> [WHAT YOU WILL DO] Find and copy the lines in the records beneath this task that contain the word "measured".

*** SUPPLIED MATERIAL ***

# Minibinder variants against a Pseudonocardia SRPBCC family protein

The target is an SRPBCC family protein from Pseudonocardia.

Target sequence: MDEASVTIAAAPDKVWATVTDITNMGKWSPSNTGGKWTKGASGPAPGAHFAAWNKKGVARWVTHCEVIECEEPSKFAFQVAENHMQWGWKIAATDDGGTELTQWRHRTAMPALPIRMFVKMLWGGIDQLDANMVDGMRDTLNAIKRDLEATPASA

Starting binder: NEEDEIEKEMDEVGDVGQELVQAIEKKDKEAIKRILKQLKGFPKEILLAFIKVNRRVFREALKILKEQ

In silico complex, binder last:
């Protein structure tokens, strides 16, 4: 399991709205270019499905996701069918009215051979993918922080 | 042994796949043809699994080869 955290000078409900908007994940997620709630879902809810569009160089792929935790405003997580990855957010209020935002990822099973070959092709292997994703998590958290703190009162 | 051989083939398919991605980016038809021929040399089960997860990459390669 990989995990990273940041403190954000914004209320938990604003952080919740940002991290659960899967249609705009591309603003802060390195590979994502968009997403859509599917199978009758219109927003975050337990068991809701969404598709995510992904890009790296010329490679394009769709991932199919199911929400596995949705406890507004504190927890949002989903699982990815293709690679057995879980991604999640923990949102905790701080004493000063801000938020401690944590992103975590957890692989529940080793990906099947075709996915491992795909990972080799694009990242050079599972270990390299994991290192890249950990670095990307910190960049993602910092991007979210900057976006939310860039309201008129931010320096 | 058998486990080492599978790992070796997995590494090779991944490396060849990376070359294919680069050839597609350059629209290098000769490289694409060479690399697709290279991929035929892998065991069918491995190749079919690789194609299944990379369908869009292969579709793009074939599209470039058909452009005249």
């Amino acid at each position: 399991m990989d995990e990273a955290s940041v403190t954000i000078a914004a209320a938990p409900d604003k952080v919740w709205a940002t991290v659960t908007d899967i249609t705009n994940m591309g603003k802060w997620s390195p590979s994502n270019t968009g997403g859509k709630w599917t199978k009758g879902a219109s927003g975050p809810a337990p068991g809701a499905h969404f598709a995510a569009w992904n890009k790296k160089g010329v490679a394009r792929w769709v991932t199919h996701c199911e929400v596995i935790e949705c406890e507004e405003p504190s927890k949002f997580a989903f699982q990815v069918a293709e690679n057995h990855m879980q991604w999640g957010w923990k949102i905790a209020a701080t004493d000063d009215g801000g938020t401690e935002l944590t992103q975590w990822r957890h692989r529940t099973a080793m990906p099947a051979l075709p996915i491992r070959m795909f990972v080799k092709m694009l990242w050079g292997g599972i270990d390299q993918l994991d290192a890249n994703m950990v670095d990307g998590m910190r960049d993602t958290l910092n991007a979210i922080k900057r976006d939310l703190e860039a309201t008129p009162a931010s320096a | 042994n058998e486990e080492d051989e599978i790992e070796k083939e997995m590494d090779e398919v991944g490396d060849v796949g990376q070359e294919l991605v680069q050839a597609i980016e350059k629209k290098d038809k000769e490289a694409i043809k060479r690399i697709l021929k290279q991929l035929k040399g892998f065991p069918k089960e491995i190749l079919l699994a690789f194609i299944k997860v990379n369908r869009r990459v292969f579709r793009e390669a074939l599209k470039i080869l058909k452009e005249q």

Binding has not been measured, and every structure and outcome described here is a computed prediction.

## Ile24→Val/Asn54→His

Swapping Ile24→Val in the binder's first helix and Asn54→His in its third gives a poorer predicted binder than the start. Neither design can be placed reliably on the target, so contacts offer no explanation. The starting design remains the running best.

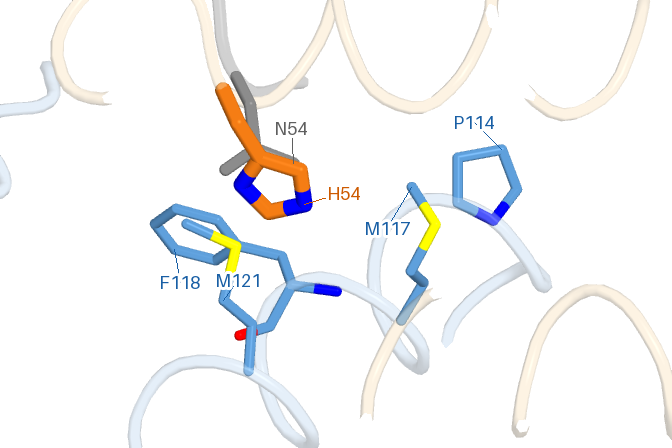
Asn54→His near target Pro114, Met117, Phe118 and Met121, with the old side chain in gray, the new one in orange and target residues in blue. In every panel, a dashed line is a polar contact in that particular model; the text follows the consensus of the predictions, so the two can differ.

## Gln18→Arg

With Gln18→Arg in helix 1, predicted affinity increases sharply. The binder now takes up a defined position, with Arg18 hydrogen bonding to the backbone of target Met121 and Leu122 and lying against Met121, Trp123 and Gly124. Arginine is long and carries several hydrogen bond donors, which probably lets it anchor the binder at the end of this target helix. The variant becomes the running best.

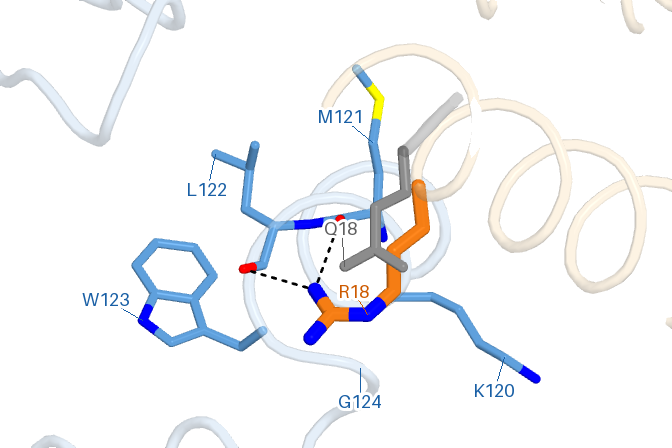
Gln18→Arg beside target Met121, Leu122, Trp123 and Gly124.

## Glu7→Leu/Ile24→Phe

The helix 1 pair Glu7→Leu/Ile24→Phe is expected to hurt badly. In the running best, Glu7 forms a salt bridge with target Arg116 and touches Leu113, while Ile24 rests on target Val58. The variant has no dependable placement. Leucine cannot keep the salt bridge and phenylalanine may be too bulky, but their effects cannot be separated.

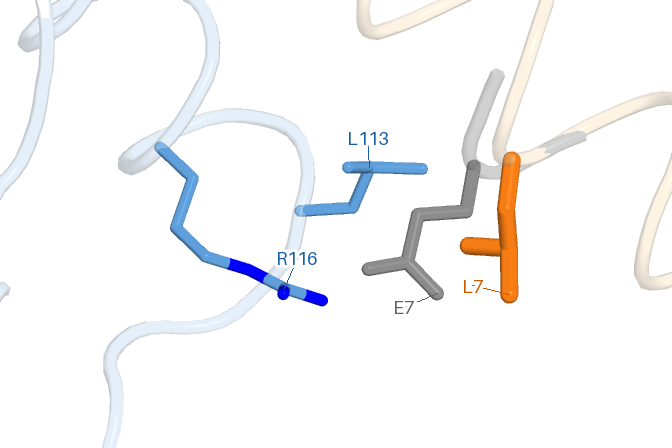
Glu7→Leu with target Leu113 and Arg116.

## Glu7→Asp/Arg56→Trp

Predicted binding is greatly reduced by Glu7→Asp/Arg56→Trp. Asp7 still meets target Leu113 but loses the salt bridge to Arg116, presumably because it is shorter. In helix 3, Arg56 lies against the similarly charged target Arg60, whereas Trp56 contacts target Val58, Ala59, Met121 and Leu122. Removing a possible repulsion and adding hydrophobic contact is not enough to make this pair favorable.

*** End of SUPPLIED MATERIAL ***
*** SUPPLIED MATERIAL ***

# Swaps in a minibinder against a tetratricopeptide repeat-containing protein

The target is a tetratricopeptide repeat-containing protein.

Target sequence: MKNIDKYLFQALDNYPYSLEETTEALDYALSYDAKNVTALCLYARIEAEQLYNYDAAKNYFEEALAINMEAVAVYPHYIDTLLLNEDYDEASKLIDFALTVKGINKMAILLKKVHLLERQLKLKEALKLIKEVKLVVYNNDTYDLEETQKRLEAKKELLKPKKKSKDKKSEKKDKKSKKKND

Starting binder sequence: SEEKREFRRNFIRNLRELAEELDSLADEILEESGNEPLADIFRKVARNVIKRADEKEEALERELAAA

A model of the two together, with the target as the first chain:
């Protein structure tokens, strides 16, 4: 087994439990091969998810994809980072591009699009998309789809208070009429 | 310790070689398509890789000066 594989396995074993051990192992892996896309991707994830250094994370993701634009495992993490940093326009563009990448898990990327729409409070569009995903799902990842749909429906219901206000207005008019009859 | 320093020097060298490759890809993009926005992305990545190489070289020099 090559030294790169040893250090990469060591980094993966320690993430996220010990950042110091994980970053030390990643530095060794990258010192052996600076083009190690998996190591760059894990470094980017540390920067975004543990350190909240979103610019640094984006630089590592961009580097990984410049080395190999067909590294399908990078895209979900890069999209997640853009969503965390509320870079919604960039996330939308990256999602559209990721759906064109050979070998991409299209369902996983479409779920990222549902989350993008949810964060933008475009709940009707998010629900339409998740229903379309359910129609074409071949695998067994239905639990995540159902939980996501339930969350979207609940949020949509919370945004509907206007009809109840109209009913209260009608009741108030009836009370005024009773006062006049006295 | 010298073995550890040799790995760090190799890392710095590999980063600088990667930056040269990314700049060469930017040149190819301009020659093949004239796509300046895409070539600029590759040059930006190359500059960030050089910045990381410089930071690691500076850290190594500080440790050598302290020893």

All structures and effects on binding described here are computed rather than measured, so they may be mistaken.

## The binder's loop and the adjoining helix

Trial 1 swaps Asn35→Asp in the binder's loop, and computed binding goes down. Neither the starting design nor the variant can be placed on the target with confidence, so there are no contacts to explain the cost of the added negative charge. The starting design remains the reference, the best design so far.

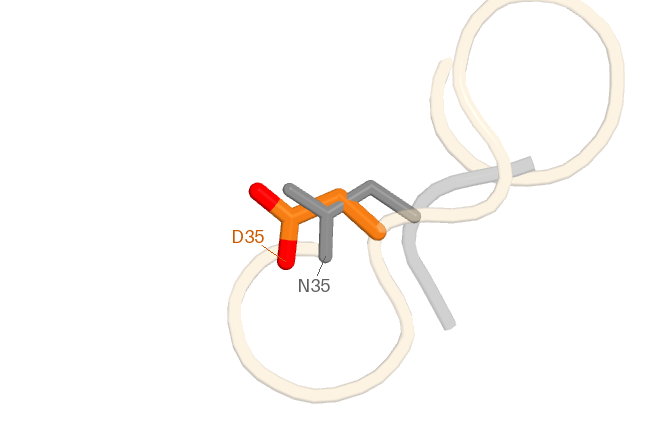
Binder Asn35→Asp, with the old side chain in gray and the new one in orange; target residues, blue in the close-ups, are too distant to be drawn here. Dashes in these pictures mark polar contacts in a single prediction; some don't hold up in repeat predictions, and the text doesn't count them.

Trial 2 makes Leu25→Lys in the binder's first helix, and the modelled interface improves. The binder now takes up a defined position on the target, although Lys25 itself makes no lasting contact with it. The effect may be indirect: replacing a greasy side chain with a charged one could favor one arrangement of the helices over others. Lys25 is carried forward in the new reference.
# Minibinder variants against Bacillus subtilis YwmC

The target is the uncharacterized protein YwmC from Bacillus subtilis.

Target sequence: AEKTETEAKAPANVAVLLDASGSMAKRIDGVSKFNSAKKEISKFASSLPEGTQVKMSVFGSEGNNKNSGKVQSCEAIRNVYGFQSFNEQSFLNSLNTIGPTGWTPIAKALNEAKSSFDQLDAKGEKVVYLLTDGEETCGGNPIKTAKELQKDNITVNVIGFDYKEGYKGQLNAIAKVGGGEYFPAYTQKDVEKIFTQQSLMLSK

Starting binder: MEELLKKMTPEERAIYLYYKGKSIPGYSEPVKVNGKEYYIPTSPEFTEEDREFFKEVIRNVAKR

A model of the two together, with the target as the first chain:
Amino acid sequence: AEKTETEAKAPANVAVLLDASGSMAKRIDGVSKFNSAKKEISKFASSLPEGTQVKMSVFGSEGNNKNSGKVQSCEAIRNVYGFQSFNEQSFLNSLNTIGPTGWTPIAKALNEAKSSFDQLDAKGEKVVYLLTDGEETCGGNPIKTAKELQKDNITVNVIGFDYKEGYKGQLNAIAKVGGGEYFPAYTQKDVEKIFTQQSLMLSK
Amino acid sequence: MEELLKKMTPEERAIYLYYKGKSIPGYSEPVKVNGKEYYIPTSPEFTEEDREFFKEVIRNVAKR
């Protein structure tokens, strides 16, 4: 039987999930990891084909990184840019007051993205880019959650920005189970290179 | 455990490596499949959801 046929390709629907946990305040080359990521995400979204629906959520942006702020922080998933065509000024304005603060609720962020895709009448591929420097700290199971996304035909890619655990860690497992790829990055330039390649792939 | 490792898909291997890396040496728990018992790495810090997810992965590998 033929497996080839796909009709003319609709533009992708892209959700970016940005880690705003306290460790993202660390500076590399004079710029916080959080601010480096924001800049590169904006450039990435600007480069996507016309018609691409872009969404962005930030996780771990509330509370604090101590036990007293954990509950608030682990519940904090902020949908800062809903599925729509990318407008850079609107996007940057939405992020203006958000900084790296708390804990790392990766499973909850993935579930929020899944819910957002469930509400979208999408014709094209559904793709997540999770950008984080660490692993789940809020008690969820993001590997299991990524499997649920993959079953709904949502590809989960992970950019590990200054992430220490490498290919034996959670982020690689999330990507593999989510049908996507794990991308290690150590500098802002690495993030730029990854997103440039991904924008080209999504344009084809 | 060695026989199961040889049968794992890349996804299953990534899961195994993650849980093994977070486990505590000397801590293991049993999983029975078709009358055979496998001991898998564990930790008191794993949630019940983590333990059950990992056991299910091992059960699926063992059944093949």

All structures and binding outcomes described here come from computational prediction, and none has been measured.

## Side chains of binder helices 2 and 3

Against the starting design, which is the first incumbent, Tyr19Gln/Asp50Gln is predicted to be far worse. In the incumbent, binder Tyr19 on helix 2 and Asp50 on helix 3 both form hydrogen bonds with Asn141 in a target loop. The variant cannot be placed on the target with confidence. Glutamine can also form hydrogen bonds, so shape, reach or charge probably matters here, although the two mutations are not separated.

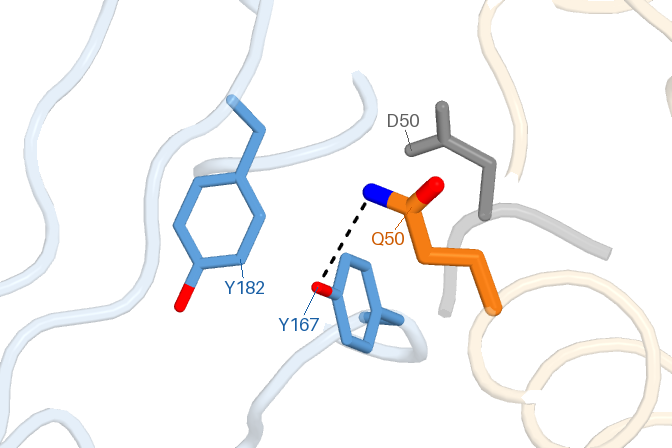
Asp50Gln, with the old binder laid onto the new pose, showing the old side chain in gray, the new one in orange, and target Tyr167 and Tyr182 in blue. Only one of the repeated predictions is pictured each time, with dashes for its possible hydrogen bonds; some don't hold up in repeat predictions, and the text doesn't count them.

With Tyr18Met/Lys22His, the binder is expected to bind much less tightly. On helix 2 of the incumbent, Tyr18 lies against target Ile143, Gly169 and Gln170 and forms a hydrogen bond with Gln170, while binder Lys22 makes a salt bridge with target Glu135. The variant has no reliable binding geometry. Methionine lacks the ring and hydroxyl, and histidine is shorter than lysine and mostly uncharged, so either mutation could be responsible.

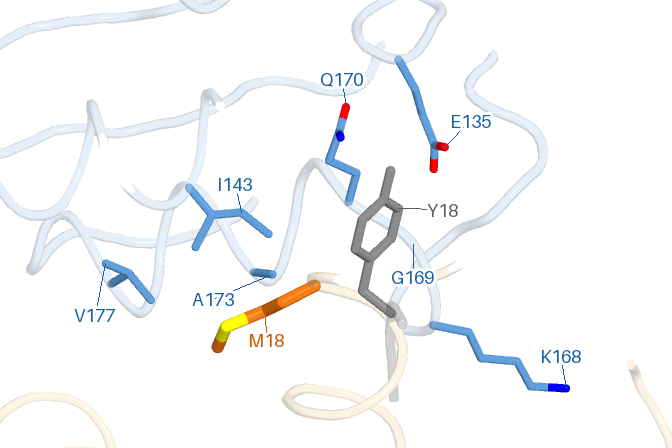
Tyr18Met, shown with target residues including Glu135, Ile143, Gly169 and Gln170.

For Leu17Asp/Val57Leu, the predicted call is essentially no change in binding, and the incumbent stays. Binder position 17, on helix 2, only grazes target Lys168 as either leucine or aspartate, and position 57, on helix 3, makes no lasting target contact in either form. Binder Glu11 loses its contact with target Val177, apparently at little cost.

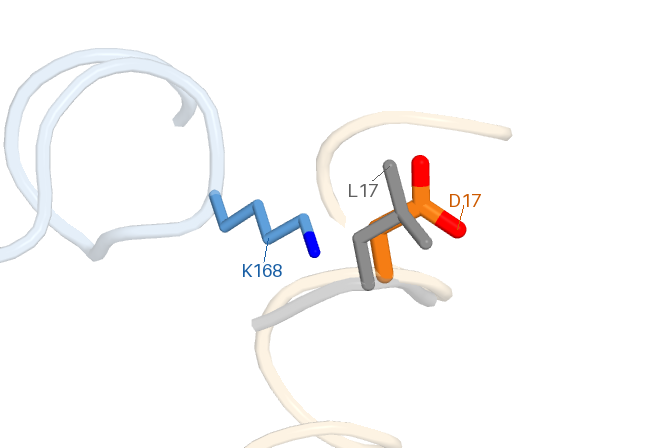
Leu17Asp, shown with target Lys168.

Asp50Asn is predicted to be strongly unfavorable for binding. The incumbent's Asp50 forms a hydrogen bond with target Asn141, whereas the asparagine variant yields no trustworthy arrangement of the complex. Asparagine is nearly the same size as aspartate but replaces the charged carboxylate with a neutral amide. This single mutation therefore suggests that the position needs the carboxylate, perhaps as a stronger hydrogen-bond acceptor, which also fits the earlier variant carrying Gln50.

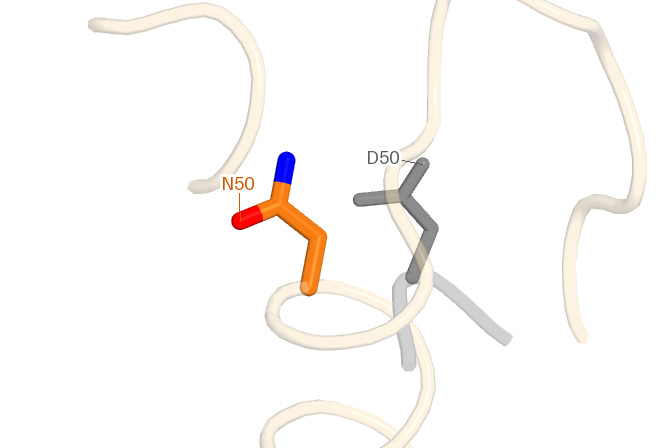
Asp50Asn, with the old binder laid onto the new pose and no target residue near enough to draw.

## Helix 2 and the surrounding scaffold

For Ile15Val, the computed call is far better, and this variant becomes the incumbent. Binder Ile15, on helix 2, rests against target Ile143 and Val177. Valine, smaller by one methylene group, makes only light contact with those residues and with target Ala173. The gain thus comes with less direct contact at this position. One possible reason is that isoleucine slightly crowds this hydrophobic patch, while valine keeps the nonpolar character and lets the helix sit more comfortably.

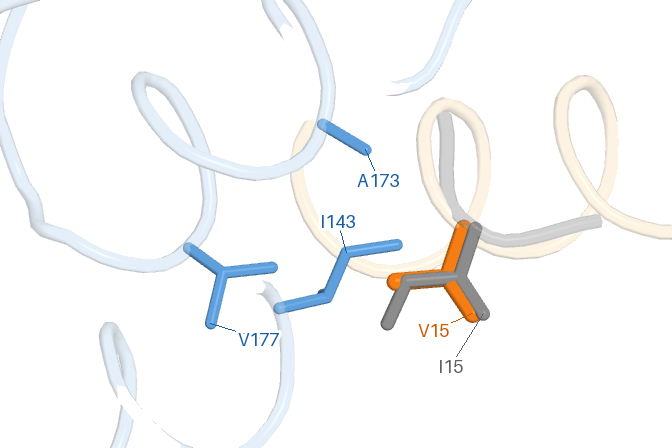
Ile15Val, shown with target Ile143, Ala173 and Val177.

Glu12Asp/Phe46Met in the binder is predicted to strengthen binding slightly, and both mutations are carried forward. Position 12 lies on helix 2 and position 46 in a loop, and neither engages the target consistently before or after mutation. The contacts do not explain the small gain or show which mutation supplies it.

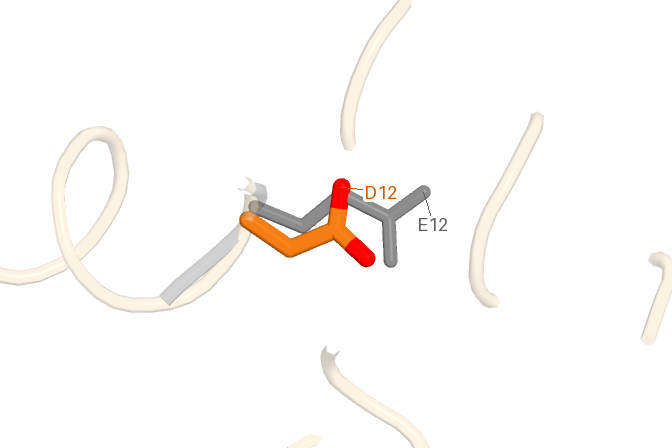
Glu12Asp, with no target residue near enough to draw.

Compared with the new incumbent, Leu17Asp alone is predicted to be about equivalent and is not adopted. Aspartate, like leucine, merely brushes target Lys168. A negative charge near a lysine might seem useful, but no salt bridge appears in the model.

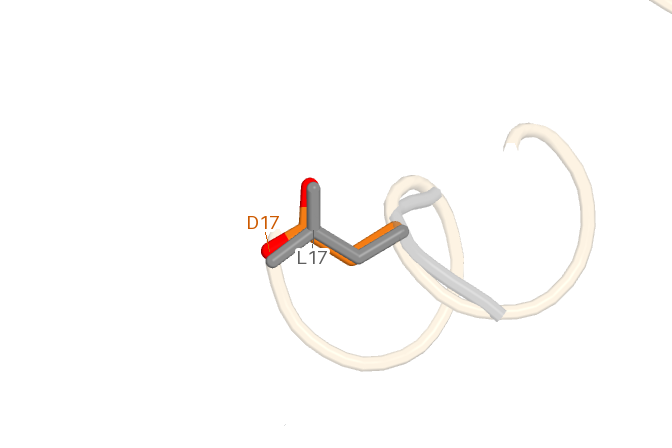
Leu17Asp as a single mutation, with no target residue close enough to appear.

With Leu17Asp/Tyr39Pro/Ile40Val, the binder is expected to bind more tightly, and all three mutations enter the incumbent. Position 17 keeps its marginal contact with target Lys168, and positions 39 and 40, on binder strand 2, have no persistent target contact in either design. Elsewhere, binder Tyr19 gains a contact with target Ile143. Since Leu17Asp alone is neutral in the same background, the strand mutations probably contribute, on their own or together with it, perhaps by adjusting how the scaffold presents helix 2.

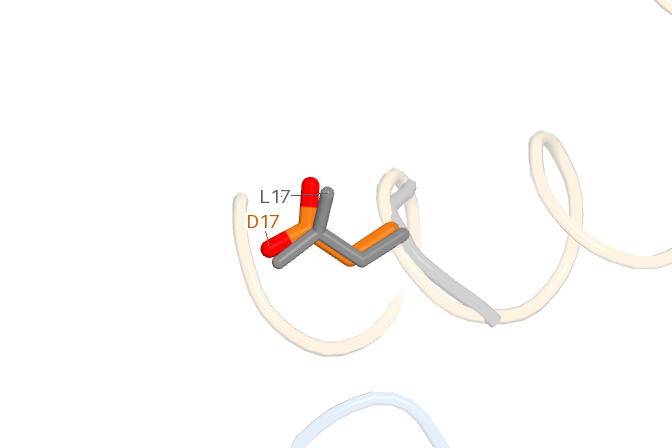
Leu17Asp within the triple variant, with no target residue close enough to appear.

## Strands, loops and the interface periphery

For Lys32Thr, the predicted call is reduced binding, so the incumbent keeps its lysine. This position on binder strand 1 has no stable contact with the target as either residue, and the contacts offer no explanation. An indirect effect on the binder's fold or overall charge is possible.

*** End of SUPPLIED MATERIAL ***
*** SUPPLIED MATERIAL ***

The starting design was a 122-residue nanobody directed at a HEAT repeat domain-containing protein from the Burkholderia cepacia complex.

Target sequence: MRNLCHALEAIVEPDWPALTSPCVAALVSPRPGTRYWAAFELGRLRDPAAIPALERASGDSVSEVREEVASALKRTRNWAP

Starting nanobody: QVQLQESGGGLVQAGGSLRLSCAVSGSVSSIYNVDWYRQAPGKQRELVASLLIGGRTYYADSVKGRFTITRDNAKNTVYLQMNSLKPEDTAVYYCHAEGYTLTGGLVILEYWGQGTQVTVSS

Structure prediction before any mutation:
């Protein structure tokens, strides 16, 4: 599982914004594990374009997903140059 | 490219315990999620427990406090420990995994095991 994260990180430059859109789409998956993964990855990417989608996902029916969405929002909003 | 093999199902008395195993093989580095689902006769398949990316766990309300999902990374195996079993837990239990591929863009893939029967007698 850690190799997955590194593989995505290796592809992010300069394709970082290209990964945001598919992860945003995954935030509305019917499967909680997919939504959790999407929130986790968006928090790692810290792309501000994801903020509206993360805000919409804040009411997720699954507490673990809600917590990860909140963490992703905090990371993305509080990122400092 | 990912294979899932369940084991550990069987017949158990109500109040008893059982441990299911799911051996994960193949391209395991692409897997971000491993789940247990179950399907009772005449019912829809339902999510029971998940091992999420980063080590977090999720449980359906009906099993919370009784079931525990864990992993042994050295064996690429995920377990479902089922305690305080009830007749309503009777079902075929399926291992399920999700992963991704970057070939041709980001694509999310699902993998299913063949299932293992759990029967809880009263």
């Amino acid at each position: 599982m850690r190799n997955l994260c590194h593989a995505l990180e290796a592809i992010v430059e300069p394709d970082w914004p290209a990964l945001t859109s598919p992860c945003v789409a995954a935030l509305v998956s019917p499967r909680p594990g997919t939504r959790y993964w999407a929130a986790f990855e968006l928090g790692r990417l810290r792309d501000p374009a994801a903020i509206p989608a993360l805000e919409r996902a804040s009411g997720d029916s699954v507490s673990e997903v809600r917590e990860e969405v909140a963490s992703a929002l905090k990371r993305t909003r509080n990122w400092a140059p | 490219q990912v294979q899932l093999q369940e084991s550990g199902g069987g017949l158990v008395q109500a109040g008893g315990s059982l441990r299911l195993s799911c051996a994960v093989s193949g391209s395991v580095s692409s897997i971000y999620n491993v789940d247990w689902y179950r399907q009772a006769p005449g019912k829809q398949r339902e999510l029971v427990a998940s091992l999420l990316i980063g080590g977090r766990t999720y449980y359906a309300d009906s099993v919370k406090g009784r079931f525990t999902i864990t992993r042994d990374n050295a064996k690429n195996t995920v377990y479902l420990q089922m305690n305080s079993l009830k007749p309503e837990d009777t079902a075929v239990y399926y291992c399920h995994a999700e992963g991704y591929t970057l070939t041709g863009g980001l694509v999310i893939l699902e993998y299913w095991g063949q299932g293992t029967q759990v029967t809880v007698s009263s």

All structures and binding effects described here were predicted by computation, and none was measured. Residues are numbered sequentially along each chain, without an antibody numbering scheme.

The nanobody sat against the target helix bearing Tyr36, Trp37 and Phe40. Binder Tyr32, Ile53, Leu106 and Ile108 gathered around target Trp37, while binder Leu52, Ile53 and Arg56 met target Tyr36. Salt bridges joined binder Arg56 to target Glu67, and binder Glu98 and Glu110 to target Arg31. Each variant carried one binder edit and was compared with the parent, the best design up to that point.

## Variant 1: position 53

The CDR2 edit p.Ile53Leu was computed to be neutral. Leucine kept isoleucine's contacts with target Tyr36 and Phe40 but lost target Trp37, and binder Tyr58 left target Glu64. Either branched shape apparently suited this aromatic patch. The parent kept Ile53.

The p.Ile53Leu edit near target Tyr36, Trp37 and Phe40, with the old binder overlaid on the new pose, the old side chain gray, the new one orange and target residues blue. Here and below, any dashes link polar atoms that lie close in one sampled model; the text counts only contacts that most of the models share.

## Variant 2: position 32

*** End of SUPPLIED MATERIAL ***

> [ANSWER SPACE]
Binding has not been measured, and every structure and outcome described here is a computed prediction.
All structures and effects on binding described here are computed rather than measured, so they may be mistaken.
All structures and binding outcomes described here come from computational prediction, and none has been measured.
All structures and binding effects described here were predicted by computation, and none was measured. Residues are numbered sequentially along each chain, without an antibody numbering scheme.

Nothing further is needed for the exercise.